La Commission européenne est claire sur ce point : « Votre position unique vous permet de détecter des irrégularités qui pourraient autrement passer inaperçues ». La principale protection offerte repose sur un anonymat rigoureux. En protégeant l'identité des lanceurs d'alerte, Bruxelles entend les mettre à l'abri de potentielles représailles de la part de leur employeur. La confidentialité est donc la pierre angulaire du dispositif.

Quelles sont les limites et les recommandations pour un anonymat efficace ?

Il est crucial de noter une nuance juridique importante.
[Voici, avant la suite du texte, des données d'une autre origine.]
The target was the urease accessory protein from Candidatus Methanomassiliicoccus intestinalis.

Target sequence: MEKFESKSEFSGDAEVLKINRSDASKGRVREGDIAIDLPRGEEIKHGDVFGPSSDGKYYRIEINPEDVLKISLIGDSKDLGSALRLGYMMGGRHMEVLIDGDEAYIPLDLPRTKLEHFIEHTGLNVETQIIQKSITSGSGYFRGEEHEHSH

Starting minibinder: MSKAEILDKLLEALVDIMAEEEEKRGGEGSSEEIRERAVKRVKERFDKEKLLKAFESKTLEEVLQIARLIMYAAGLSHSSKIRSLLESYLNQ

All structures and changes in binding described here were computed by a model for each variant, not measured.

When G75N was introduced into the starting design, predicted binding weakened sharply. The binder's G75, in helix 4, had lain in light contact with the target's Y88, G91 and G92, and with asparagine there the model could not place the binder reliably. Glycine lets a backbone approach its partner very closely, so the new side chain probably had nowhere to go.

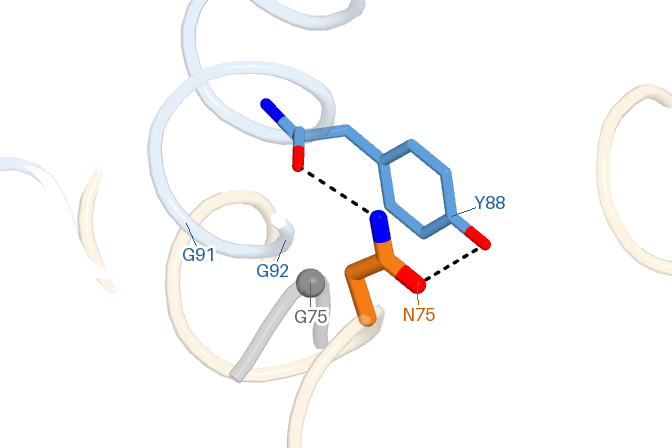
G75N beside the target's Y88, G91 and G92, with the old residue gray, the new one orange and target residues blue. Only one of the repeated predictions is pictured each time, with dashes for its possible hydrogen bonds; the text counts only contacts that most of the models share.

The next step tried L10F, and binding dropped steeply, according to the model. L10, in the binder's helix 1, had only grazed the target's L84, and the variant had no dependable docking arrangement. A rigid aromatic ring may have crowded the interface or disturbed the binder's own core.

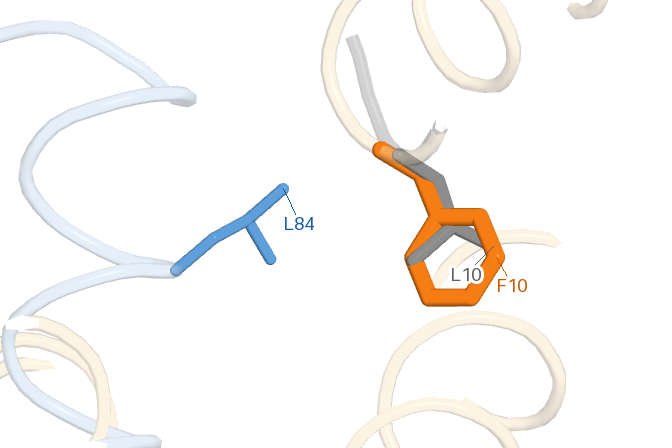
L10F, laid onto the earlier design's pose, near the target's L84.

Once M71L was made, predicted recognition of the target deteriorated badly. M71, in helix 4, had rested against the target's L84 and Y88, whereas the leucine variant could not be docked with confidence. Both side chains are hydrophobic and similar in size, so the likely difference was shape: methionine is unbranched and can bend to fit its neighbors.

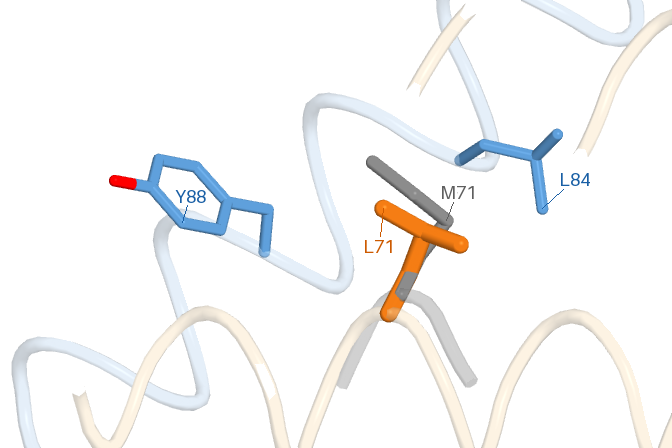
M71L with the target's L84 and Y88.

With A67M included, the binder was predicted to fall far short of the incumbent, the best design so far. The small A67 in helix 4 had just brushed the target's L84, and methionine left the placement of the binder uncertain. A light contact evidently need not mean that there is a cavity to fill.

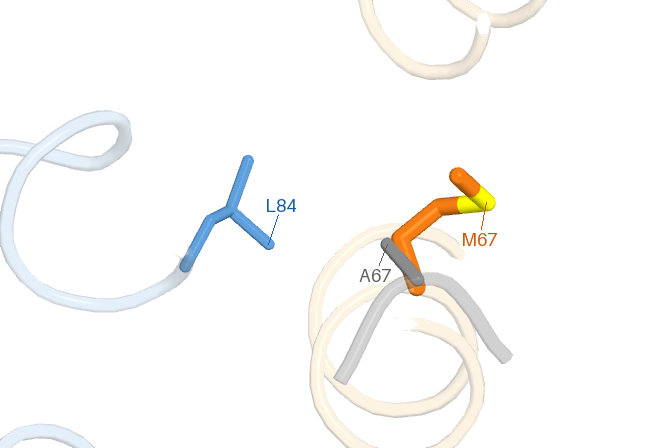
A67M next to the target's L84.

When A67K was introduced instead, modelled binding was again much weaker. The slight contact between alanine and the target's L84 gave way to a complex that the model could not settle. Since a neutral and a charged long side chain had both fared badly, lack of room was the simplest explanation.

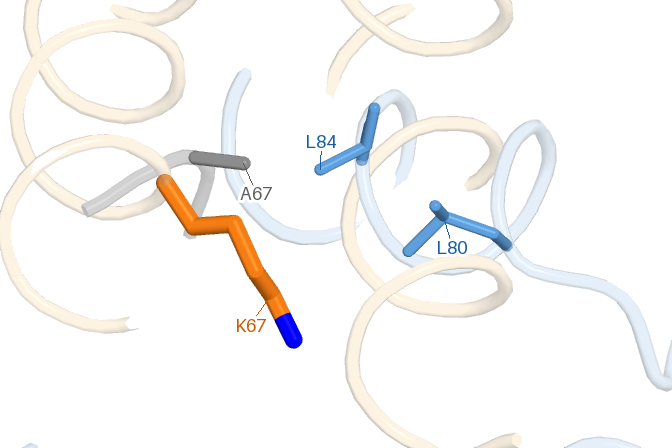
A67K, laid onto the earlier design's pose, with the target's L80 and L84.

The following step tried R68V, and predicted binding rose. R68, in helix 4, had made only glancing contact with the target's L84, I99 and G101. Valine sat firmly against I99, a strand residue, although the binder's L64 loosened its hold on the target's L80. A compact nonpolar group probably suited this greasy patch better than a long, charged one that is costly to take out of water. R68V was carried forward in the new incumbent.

La protection complète prévue par la directive européenne sur les lanceurs d'alerte, qui offre un bouclier juridique contre les représailles, ne s'appliquera pleinement aux infractions à l'AI Act qu'à partir du 2 août 2026. D'ici là, l'anonymat reste la meilleure garantie. Le Bureau de l’IA encourage donc vivement les signalants à ne pas communiquer d'informations personnelles.

Pour ce faire, Bruxelles a émis une série de recommandations pratiques. Il est conseillé de ne jamais utiliser un appareil professionnel (ordinateur, smartphone) ou le réseau Wi-Fi de son employeur pour effectuer un signalement. De plus, si des documents internes sont partagés, il faut s'assurer qu'ils ne contiennent aucune information permettant d'identifier le lanceur d'alerte ou ses collègues. Cependant, certains signalements liés à la sécurité des produits, à la protection des consommateurs ou à la vie privée peuvent déjà bénéficier de la protection de la directive.